In certain plant-parasite interactions, the plant responds to virulence factors of the pathogen in a highly specific fashion at the genotype level. Here, the products of resistance (R) genes recognize the structure or activity of pathogen effectors and elicit a classical hypersensitive reaction characterized by localized necrosis and programmed cell death (PCD) of host cells. This GFG response (frequently termed 'effector-triggered immunity,' ETI) provides a specific, qualitative form of resistance to those pathogens that rely on living tissue to grow (obligate biotrophs) because the pathogen also dies and further ingress is halted. It is a form of resistance that allows rapid coevolution of host and parasite because in yet a further turn of the interaction spiral, the pathogen population can respond simply by changing the nature of the effectors being detected or by deploying yet other effectors that suppress the host's ETI. Remarkably, these suppressors themselves have occasionally then become overcome by new R genes. Both the virulence system in the pathogen and the defense system in the host are based on multiple redundancies and so components can be rapidly switched by replacing effectors and modifying resistance genes, respectively. Thus, the cycle of surveillance, detection, and evasion continues indefinitely in a coevolutionary arms race, each member driving the other ever deeper into the realm of specialization (Staskawicz et al. 1995; Schneider and Collmer 2010).

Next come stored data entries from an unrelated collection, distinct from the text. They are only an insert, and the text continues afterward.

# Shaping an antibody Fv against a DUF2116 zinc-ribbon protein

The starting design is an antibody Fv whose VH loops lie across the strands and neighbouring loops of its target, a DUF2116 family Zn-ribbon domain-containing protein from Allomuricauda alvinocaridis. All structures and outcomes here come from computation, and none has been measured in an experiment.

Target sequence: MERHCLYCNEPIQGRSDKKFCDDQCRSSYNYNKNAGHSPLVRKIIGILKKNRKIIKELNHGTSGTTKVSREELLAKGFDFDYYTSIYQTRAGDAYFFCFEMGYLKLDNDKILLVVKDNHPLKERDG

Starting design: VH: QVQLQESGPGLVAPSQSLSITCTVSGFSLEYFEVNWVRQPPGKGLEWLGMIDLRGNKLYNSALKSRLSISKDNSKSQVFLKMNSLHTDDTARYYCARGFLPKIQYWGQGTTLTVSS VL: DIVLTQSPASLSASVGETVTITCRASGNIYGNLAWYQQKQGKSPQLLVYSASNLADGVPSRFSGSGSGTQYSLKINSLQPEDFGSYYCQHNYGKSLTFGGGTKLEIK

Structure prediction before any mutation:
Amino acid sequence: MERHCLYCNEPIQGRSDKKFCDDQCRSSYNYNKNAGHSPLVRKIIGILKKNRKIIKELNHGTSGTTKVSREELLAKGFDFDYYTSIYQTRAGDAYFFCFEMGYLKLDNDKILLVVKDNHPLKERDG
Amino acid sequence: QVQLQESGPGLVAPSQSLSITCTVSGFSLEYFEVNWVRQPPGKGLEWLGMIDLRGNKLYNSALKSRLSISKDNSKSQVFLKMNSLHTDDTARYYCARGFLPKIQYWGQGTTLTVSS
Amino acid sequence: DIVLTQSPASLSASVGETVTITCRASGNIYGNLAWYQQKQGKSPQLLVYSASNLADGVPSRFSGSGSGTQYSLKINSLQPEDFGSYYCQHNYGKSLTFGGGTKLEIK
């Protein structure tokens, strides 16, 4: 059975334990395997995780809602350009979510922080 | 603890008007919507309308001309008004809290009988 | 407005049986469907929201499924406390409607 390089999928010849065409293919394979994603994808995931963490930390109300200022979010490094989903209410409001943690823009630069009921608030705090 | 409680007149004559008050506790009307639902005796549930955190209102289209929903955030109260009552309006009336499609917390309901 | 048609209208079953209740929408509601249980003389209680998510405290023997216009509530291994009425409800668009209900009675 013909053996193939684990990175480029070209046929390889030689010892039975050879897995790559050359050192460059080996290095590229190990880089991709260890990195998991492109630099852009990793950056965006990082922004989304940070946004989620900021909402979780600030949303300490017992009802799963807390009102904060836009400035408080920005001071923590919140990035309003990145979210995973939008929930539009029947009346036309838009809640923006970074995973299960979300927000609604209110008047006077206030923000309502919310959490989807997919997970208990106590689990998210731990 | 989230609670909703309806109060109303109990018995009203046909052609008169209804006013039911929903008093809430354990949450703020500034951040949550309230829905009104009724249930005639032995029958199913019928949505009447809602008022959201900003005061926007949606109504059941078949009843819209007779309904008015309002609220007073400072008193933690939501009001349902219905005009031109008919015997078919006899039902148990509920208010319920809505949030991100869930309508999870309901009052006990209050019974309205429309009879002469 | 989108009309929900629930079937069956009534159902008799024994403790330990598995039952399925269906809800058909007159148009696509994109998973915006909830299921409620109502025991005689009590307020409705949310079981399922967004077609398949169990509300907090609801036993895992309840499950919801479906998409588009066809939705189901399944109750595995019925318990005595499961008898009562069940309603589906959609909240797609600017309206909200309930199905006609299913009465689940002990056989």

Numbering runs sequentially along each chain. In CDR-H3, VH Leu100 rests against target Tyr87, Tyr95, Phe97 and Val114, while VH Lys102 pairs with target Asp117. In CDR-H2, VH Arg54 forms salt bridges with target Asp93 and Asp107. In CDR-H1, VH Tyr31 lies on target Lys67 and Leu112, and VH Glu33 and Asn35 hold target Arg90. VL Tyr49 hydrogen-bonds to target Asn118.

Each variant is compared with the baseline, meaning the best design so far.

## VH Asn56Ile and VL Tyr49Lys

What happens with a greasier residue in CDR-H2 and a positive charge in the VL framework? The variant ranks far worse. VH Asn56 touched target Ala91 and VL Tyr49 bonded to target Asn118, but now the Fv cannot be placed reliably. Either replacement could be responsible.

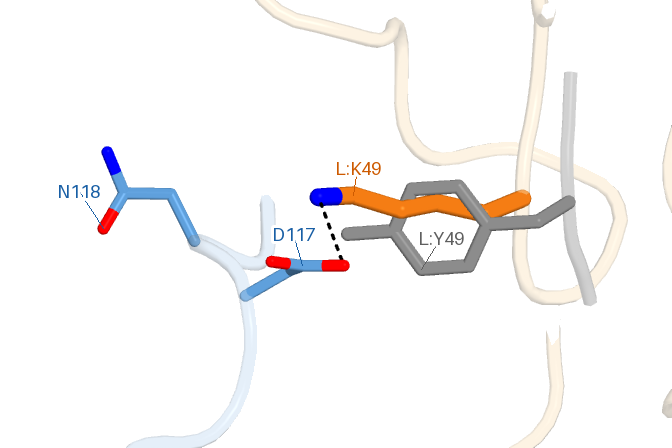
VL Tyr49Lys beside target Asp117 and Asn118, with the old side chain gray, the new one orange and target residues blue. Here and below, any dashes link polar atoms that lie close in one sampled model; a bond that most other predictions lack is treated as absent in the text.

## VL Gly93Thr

The GFG concept, so thoroughly established by Flor's insightful studies in classical genetics, has since been confirmed and is being increasingly explained by molecular genetics and biochemistry. Several R genes and corresponding avirulence genes have been cloned, sequenced, and their functions inferred (Keen 1990; Bent and Mackey 2007). Most R genes encode proteins of the nucleotide binding, leucine-rich repeat (NB-LRR) type, while avirulence genes typically encode small secreted proteins of known characteristics (Jones and Dangl 2006; Lawrence et al. 2007) that interact with the R proteins. The exact nature of the interactions and how they relate to a PCD response are among the details that remain to be elucidated.

These host-parasite systems not only provide a remarkable example of host-parasite specialization but have important practical implications. A common disease control strategy has been the sequential release of crop varieties carrying single R genes to counter newly evolved races of pathogens (Thompson and Burdon 1992; Hulbert et al. 2001). Molecular approaches will facilitate both the identification of R genes and their potential utilization.